• **Exercise directions**: Every line of the records below from the line with "In p.Arg59Lys, the" up to and including the line with "The p.Glu38Lys edit near target Gly64." must be reproduced exactly, and no line outside that range.

• **Entries shown**:
┄┄┄┄┄┄┄┄┄┄┄┄┄┄┄┄┄┄┄┄

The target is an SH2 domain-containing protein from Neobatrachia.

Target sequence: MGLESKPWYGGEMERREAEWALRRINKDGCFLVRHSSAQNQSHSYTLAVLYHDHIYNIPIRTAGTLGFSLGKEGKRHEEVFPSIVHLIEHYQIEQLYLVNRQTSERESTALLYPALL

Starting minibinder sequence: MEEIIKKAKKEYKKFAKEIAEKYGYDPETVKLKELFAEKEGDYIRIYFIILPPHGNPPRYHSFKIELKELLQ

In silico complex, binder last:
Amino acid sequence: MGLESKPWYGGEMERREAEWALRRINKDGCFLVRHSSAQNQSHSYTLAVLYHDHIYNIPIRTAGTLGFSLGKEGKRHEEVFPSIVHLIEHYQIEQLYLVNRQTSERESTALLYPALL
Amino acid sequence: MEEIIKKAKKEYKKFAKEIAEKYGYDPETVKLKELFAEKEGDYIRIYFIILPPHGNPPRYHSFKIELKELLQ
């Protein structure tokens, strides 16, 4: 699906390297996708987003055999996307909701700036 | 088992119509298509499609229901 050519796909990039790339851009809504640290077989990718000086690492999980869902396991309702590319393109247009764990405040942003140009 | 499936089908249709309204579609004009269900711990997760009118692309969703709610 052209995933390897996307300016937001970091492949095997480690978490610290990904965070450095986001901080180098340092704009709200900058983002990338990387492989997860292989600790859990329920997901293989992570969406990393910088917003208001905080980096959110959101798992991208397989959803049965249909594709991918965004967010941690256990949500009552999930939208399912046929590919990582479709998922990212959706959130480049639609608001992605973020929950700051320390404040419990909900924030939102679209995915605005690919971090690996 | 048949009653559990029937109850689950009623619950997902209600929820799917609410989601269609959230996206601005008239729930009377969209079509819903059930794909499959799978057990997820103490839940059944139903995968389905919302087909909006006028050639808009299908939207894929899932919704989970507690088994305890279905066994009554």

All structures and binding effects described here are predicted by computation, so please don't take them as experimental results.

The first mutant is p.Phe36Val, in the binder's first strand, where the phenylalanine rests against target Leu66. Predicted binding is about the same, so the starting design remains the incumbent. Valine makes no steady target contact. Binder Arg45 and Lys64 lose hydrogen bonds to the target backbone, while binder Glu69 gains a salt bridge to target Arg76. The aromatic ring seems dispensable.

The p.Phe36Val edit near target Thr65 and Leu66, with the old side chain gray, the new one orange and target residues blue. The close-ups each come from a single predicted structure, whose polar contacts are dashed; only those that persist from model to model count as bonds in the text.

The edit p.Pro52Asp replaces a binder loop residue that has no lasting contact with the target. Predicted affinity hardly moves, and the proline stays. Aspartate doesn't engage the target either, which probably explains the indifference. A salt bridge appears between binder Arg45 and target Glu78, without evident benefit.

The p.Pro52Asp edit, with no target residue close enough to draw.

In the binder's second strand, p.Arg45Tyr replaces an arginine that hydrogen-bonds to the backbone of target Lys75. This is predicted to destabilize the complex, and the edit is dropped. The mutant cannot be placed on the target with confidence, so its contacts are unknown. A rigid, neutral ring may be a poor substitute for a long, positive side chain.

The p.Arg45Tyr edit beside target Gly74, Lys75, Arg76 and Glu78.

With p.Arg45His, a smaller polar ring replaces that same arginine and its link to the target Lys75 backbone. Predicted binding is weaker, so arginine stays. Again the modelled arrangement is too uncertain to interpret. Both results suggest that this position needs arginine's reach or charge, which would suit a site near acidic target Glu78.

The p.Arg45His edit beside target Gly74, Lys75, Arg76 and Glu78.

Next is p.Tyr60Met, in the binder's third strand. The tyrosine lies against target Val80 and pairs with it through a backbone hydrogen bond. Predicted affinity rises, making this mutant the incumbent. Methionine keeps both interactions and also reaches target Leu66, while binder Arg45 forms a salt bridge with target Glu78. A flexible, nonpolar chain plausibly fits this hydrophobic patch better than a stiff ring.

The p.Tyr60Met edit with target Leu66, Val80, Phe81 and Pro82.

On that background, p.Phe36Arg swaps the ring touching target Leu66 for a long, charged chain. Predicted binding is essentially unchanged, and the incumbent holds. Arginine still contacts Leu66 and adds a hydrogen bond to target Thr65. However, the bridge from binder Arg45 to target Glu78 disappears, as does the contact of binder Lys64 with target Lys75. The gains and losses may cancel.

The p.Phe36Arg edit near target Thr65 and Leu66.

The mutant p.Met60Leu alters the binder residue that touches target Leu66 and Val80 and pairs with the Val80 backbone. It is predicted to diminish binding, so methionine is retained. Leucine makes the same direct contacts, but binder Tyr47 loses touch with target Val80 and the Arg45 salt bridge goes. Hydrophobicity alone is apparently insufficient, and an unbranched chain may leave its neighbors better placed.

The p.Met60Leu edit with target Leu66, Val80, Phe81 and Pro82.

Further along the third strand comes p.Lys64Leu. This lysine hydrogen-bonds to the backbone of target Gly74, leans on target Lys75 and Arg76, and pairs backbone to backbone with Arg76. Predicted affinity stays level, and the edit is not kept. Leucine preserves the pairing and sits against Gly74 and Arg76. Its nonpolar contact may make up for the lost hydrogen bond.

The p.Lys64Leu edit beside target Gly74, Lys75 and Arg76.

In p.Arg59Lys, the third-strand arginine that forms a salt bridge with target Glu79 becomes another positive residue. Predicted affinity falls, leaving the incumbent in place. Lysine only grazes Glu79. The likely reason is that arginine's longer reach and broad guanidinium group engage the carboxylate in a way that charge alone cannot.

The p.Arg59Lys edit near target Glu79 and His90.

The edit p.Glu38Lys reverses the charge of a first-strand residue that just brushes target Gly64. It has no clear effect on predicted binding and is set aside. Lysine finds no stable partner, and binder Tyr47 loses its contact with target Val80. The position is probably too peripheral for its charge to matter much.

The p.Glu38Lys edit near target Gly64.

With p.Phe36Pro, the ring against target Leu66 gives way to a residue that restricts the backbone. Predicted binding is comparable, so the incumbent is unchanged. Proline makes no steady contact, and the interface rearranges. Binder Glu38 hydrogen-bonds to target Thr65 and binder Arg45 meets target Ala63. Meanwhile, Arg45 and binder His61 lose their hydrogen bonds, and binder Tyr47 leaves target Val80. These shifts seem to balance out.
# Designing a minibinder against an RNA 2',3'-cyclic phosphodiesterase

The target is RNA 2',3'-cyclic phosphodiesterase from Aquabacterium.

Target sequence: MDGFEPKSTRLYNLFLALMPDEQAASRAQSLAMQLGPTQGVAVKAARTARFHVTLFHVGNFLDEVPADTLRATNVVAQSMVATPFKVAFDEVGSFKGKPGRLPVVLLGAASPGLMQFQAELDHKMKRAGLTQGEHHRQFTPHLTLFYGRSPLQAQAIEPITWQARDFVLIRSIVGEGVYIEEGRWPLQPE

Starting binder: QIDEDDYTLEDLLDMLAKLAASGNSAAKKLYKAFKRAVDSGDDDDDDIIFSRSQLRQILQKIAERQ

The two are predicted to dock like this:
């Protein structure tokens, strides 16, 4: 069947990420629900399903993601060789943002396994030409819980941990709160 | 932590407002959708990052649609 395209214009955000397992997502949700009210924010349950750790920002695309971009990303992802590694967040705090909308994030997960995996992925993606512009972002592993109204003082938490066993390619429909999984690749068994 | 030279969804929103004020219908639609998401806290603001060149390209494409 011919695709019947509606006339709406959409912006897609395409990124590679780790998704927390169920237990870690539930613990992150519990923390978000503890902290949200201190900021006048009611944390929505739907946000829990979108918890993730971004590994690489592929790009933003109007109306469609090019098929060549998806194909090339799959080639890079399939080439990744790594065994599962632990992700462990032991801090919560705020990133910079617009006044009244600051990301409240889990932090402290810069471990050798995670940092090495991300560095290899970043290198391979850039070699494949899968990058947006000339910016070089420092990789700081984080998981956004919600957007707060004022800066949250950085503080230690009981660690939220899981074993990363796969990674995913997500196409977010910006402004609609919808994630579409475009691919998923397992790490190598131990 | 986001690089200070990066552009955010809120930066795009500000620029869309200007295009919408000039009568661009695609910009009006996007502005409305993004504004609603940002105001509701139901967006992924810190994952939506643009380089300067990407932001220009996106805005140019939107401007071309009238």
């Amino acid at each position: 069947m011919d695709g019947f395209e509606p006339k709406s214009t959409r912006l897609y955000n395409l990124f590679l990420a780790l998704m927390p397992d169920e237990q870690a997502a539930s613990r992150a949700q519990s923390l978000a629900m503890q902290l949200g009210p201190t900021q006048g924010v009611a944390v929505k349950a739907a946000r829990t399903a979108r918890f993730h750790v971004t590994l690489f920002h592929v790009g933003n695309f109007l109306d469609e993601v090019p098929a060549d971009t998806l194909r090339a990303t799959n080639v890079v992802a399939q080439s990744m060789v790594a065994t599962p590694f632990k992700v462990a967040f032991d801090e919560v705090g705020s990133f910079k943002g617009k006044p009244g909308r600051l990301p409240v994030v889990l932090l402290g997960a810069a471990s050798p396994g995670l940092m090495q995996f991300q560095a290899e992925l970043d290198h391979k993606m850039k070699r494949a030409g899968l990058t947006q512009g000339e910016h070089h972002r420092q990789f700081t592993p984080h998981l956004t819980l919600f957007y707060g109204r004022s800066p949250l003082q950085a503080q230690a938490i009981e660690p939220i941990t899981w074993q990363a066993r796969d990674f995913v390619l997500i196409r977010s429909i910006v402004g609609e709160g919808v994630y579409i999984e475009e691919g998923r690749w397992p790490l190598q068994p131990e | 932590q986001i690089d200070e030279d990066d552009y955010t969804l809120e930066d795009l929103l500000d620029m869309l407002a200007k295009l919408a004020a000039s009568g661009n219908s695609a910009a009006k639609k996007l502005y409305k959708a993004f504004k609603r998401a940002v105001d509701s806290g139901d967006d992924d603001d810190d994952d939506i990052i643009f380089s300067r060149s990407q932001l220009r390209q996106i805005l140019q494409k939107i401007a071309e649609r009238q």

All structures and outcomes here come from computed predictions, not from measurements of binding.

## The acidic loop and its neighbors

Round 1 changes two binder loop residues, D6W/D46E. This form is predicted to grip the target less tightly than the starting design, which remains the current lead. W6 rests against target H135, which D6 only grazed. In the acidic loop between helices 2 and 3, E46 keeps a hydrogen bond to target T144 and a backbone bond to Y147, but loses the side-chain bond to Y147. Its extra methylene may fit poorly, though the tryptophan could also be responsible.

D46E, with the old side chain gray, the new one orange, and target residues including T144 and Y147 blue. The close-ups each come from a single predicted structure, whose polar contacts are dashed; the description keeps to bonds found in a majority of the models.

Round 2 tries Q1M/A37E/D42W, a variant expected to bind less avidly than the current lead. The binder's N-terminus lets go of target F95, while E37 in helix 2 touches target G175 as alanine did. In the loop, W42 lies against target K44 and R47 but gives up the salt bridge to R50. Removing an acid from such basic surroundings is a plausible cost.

┄┄┄┄┄┄┄┄┄┄┄┄┄┄┄┄┄┄┄┄

• **Reply**:
In p.Arg59Lys, the third-strand arginine that forms a salt bridge with target Glu79 becomes another positive residue. Predicted affinity falls, leaving the incumbent in place. Lysine only grazes Glu79. The likely reason is that arginine's longer reach and broad guanidinium group engage the carboxylate in a way that charge alone cannot.

The p.Arg59Lys edit near target Glu79 and His90.

The edit p.Glu38Lys reverses the charge of a first-strand residue that just brushes target Gly64. It has no clear effect on predicted binding and is set aside. Lysine finds no stable partner, and binder Tyr47 loses its contact with target Val80. The position is probably too peripheral for its charge to matter much.

The p.Glu38Lys edit near target Gly64.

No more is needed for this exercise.